O senhor ainda tem cinco anos pela frente para completar a sua missão no STJ. Por acaso, já tem em mente o que fará depois disso?
Eu ainda tenho cinco anos para trabalhar cada dia mais, no sentido de engrandecer o STJ e aprender sempre para que eu possa distribuir justiça com muito amor, mas sobretudo com muita igualdade e sensibilidade. Hoje, estou com 20 anos nesta casa e com 46 anos de atividade no serviço público, já tendo sido promotor, procurador de estado e desembargador, até ter sido levado, no dia 14 de junho de 2006, ao ministério do STJ. Então, continuo como servidor público, servindo à cidadania, ao público e ao jurisdicionado. Sempre digo que sou apenas um instrumento do poder; o proprietário do poder é o cidadão. E em relação a como será daqui a cinco anos, primeiro peço a Deus saúde, paz e vida, porque só Ele sabe realmente o tempo. Se me conceder mais de cinco anos, quando precisarei deixar de ser ministro da ativa, então é esperar o que Deus pode ter guardado para mim. Eu sou um crente na fé e sei que todas as missões que me forem dadas serão abençoadas. Eu digo apenas nas minhas orações: “Senhor, me ensina o caminho em que eu devo andar; estou em tuas mãos para que eu seja um instrumento em favor do bem”. E em qualquer atividade que eu exerça, que seja com muita humildade e com a sabedoria aprendida pelos meus pais: odiar nunca, amar sempre.

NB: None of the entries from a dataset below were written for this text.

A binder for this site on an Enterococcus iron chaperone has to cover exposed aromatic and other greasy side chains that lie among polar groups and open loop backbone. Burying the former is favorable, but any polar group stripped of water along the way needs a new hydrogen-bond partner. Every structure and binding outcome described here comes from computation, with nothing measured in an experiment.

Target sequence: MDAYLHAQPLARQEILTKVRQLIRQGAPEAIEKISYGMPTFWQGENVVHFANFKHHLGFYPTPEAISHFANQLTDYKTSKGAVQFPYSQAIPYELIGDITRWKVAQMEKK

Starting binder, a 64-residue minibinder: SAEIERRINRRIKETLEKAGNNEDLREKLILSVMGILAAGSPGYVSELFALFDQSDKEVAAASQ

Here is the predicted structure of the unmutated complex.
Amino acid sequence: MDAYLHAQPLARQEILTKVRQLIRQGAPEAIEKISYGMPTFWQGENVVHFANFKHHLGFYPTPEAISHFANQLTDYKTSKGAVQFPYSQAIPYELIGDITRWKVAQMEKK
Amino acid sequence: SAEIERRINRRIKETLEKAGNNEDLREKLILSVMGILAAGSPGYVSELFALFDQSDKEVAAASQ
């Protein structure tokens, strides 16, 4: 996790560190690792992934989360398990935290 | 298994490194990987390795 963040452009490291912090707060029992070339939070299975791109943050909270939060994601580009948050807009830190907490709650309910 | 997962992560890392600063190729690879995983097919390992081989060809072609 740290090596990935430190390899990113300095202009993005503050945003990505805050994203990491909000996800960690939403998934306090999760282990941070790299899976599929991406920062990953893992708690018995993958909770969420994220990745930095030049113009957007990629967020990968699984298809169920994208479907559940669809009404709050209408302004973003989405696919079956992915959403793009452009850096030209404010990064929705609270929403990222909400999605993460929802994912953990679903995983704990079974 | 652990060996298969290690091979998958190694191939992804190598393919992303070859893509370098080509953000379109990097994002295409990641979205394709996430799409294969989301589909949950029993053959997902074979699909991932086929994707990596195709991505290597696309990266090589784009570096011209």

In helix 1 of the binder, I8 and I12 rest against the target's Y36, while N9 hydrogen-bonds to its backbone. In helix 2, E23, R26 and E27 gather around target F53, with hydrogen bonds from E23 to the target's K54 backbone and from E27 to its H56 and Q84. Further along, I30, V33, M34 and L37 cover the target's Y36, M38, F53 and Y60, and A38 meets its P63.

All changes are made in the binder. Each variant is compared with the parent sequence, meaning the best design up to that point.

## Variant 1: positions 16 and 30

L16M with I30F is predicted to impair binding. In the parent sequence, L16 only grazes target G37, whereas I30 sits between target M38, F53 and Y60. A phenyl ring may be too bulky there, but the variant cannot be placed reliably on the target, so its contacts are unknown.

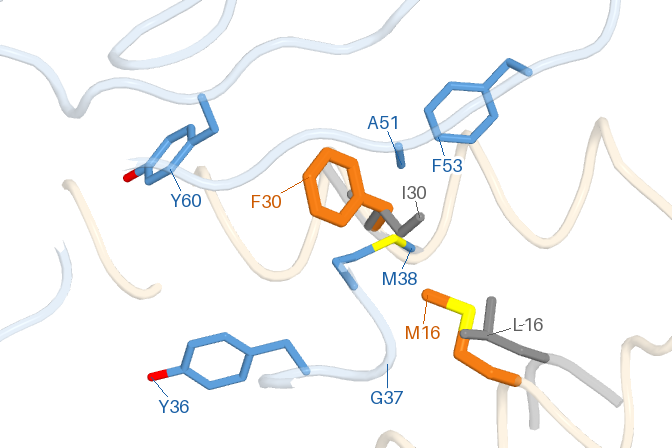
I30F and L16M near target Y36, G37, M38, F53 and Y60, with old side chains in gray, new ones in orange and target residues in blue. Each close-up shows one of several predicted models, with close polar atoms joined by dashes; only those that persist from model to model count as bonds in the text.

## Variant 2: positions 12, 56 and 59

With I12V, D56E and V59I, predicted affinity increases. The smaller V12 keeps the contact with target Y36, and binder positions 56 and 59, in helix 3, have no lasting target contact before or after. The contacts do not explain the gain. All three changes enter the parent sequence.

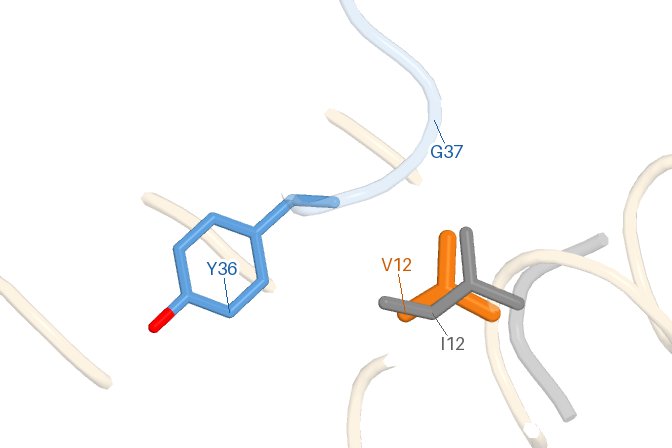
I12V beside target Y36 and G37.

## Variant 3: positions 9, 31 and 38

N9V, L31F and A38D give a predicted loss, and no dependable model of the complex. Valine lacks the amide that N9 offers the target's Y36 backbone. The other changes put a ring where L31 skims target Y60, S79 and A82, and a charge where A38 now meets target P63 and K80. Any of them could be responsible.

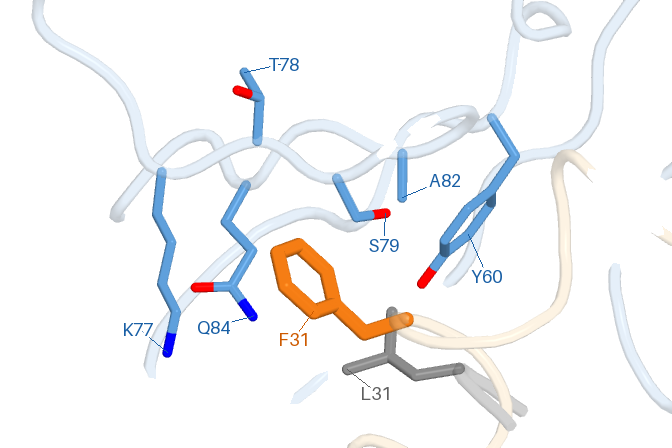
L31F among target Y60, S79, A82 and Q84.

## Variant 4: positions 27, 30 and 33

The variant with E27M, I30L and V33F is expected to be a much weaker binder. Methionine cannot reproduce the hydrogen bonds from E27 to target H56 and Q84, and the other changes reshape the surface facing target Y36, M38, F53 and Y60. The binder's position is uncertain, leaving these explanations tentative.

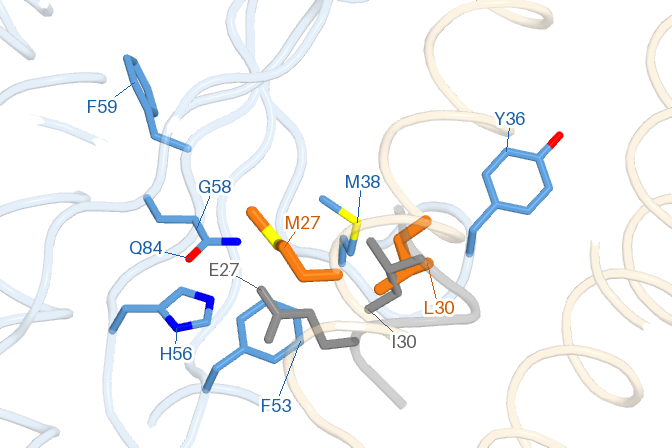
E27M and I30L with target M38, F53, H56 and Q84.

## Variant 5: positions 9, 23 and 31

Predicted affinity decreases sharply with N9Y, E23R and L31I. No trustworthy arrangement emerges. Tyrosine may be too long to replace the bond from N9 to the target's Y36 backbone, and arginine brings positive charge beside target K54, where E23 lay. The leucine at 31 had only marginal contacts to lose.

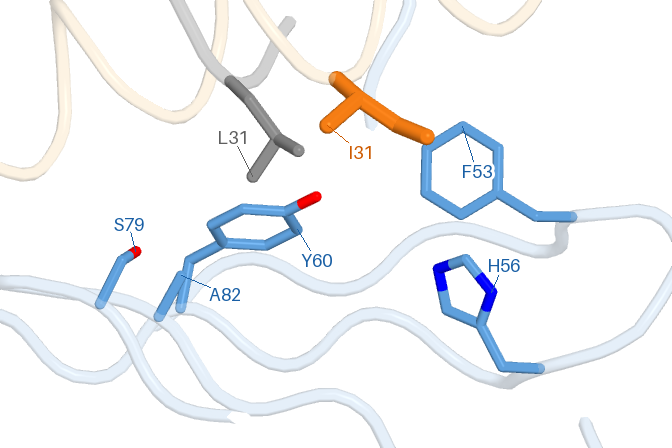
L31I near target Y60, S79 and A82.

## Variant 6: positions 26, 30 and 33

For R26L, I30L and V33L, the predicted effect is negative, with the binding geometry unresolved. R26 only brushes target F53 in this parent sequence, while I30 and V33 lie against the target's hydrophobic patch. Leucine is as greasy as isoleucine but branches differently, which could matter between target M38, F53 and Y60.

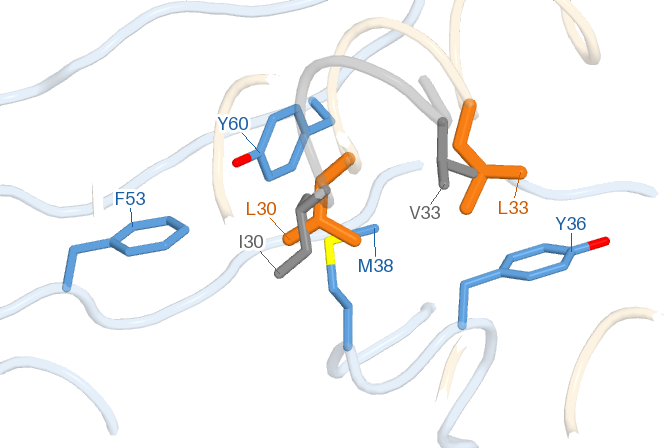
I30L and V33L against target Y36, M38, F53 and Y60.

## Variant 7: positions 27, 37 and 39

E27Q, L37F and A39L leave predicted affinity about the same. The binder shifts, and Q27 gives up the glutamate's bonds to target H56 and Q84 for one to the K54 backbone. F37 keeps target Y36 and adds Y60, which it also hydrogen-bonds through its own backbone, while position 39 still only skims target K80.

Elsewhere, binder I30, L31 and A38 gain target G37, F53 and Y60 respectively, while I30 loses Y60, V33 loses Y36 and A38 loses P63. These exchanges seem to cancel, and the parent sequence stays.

Quais seriam as suas considerações finais, por favor?
Eu finalizo com o grande conceito, que é o da gratidão. Em primeiro lugar, quero agradecer a Deus por tudo o que me deu, pelas oportunidades oferecidas e pelas graças alcançadas. Quero agradecer, em segundo lugar, à minha família e aos meus amigos de coração. E, ainda, aos ministros, pela convivência, amizade e troca de ideias, e pelo apoio nos momentos mais difíceis. Quero agradecer também a todos os servidores e, por que não, a todas as pessoas. À cidadania no sentido mais amplo, do mais importante ao mais humilde, porque, na verdade, todos nós somos importantes. Juntos, somos mais fortes na construção de um Brasil humano, fraterno, solidário, igual, onde todos possam sonhar com o bem-estar e com o bem-querer.